**ASSIGNMENT**
Where does "residues" appear in the data? Return each line that holds it.

(Items listed in a dataset)
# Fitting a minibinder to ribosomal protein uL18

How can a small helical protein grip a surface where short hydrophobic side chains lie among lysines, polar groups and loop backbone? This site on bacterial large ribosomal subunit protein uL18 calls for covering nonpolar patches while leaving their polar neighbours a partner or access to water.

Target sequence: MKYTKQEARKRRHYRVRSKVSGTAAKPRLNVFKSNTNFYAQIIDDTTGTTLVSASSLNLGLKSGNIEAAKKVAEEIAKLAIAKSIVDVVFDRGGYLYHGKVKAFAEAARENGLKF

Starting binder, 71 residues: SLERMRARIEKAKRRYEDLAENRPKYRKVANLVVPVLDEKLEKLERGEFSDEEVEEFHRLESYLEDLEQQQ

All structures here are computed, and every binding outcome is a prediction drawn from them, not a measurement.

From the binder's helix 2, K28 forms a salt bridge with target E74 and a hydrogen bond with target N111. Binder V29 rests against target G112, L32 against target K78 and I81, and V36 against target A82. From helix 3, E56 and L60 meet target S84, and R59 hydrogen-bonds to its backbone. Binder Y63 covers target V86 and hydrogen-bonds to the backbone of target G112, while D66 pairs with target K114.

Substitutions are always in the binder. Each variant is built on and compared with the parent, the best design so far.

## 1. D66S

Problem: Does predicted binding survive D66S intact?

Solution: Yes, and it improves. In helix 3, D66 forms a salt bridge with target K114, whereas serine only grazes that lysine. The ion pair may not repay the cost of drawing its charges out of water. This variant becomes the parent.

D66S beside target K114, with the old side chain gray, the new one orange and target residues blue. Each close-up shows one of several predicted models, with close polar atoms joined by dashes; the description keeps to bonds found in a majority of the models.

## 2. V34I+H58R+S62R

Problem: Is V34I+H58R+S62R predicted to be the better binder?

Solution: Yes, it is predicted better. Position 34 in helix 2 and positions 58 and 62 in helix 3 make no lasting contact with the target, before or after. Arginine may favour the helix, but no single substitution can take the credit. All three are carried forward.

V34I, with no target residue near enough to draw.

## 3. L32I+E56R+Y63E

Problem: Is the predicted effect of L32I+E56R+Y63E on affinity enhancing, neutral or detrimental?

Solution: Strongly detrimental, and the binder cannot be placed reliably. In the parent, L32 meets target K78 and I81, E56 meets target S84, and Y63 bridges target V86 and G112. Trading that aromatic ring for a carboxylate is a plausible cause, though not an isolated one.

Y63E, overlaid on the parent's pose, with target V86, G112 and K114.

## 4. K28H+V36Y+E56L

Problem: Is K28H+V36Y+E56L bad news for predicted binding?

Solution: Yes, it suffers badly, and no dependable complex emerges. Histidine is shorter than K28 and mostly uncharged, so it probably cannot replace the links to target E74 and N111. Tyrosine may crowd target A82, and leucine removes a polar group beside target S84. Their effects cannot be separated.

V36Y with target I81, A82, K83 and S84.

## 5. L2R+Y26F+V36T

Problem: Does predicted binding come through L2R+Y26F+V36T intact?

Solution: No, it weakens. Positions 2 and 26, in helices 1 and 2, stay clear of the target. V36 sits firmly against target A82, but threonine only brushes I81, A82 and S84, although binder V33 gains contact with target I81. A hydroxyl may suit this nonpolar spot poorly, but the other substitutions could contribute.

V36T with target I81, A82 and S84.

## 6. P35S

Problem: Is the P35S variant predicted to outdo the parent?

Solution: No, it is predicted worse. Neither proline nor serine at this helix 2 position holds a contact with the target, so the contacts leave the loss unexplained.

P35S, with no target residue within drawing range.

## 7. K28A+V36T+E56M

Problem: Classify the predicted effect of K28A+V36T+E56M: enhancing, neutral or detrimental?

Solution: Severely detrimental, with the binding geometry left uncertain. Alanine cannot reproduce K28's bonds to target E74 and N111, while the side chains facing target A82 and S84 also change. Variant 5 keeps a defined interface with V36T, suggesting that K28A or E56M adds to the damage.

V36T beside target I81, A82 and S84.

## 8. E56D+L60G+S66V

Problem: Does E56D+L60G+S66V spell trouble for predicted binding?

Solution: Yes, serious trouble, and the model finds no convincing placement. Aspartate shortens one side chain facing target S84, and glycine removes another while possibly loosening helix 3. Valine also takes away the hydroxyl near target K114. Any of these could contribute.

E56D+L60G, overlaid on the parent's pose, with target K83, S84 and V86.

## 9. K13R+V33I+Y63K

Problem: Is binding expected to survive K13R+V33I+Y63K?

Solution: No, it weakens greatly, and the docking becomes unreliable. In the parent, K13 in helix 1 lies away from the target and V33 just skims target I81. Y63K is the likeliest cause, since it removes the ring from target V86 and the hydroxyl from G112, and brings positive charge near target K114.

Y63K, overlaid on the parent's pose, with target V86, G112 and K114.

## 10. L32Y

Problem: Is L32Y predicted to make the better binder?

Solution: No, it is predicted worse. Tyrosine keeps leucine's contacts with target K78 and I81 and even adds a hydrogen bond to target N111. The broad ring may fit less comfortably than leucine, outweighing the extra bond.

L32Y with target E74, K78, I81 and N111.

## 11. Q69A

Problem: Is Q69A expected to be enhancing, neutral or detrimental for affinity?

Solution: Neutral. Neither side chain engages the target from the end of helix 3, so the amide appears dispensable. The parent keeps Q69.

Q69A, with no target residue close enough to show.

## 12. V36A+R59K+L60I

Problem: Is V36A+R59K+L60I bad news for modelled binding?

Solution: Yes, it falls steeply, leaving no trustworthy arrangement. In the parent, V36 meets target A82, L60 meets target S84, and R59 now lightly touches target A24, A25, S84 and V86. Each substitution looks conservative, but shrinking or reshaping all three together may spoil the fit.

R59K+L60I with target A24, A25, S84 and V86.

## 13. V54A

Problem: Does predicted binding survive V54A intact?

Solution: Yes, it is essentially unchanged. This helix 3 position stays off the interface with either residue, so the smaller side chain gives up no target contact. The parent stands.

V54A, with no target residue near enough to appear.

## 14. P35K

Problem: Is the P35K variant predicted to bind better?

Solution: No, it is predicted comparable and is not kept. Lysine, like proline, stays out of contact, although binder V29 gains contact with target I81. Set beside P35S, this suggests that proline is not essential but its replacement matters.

**ANSWER TO THIS EXERCISE**
Starting binder, 71 residues: SLERMRARIEKAKRRYEDLAENRPKYRKVANLVVPVLDEKLEKLERGEFSDEEVEEFHRLESYLEDLEQQQ
D66S beside target K114, with the old side chain gray, the new one orange and target residues blue. Each close-up shows one of several predicted models, with close polar atoms joined by dashes; the description keeps to bonds found in a majority of the models.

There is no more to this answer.